事实上,随着靳尧记忆的恢复,他的身上每天都有变化,只是他踅回去一趟接来许泽恩,这么短的一段时间里,整个人像是被洗髓伐经过一般,他的眉目依然精致,笑容依然明朗,甚至他连声音都清凌凌跟之前没什么两样,但是顾擎就能感觉到这个孩子骨子里换了一个人。

有什么极深极沉的东西在他身体里落了根,他眼睛里明明映着天光树影,顾擎却觉得那漆黑深邃的瞳眸之下还另有一层静水深流的世界。靳尧的脖子上多了一条链子,坠子被掩在衣领下,顾擎却好像能看到那坠子折射出来的光直接穿透进靳尧的瞳孔里,把那无色的世界折射得夺目而迷幻。

而许泽恩专注而复杂的眼神,更让顾擎坚定了这种判断。

靳尧回忆起来得越多,顾擎越觉得他不可捕捉,这么些天的相处,靳尧与他十分亲近,但顾擎就是觉得他离自己越来越遥远,那孩子从身体内部里漫出来一种奇异的光彩,有时候温凉柔软,有时候锋芒锐利,他乖巧的时候你会觉得柔情摧枯拉朽把你整个吞没,他生出芒刺的时候又会让你禁不住心生寒意,让你意识到他是一个能轻而易举把人撕碎的强大存在。

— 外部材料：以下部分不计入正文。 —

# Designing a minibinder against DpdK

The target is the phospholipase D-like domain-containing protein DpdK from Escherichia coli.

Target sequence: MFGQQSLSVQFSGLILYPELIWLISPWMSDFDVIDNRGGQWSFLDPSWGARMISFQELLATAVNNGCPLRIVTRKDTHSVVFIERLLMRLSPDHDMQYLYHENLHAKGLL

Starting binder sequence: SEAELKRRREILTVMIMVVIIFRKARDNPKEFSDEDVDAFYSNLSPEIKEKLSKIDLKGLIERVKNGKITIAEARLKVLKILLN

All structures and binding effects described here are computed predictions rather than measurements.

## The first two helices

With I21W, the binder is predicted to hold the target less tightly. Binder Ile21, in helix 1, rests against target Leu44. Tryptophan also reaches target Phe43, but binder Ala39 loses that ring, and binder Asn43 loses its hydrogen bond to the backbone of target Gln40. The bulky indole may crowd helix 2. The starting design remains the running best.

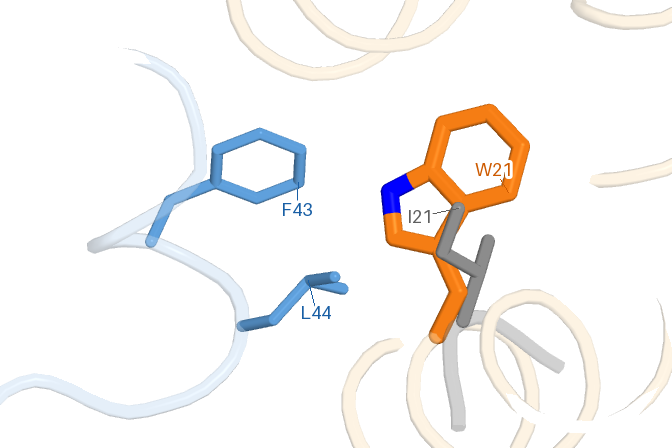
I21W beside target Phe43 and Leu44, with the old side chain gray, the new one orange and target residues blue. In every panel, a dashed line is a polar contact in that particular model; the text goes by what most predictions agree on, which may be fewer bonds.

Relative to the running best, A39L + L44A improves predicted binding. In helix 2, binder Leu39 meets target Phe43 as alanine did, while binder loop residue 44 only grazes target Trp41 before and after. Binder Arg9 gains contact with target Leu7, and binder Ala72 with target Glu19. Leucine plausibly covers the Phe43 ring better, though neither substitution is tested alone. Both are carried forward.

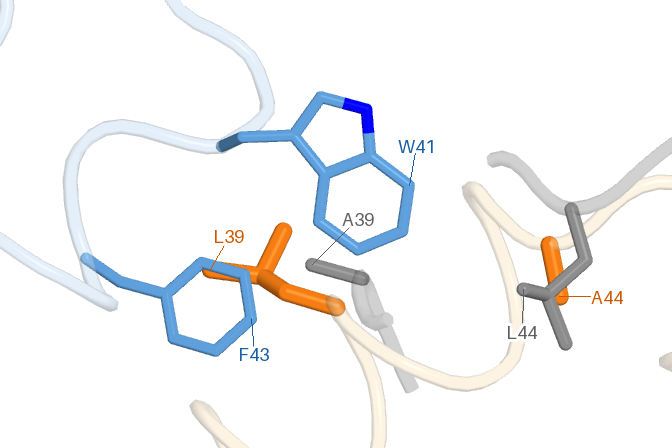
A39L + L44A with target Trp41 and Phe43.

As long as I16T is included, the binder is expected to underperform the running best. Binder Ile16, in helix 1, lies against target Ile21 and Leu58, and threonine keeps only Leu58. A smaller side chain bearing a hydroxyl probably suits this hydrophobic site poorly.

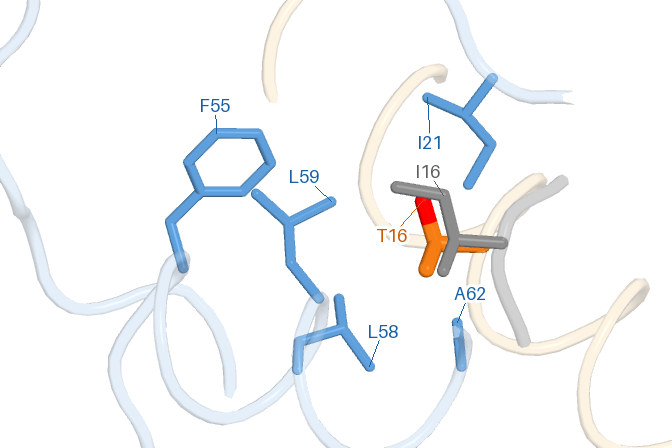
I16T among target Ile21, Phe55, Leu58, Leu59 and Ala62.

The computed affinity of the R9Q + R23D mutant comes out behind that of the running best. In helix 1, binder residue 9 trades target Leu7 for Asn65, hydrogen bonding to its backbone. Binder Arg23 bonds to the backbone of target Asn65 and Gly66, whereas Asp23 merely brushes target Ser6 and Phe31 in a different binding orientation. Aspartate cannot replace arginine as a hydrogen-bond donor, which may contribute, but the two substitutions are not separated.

血一样温热,骨一样坚硬,爱上这样一个人简直是一场天崩地裂的自虐,尤其是,他还没有爱上你。

这种感情,简直像是前世欠了他的债……

一阵极尽夸张的哀嚎打断顾擎的思绪,他茫然地看向众人,不知道靳尧到底说了什么引得他们怨声载道。

方景行小声重复了一遍靳尧的话,顾擎摸了下耳朵,看向靳尧,再次确认一遍:“你说,我们要从这个悬崖下去?可这是个直角悬崖,这里还有瀑布……”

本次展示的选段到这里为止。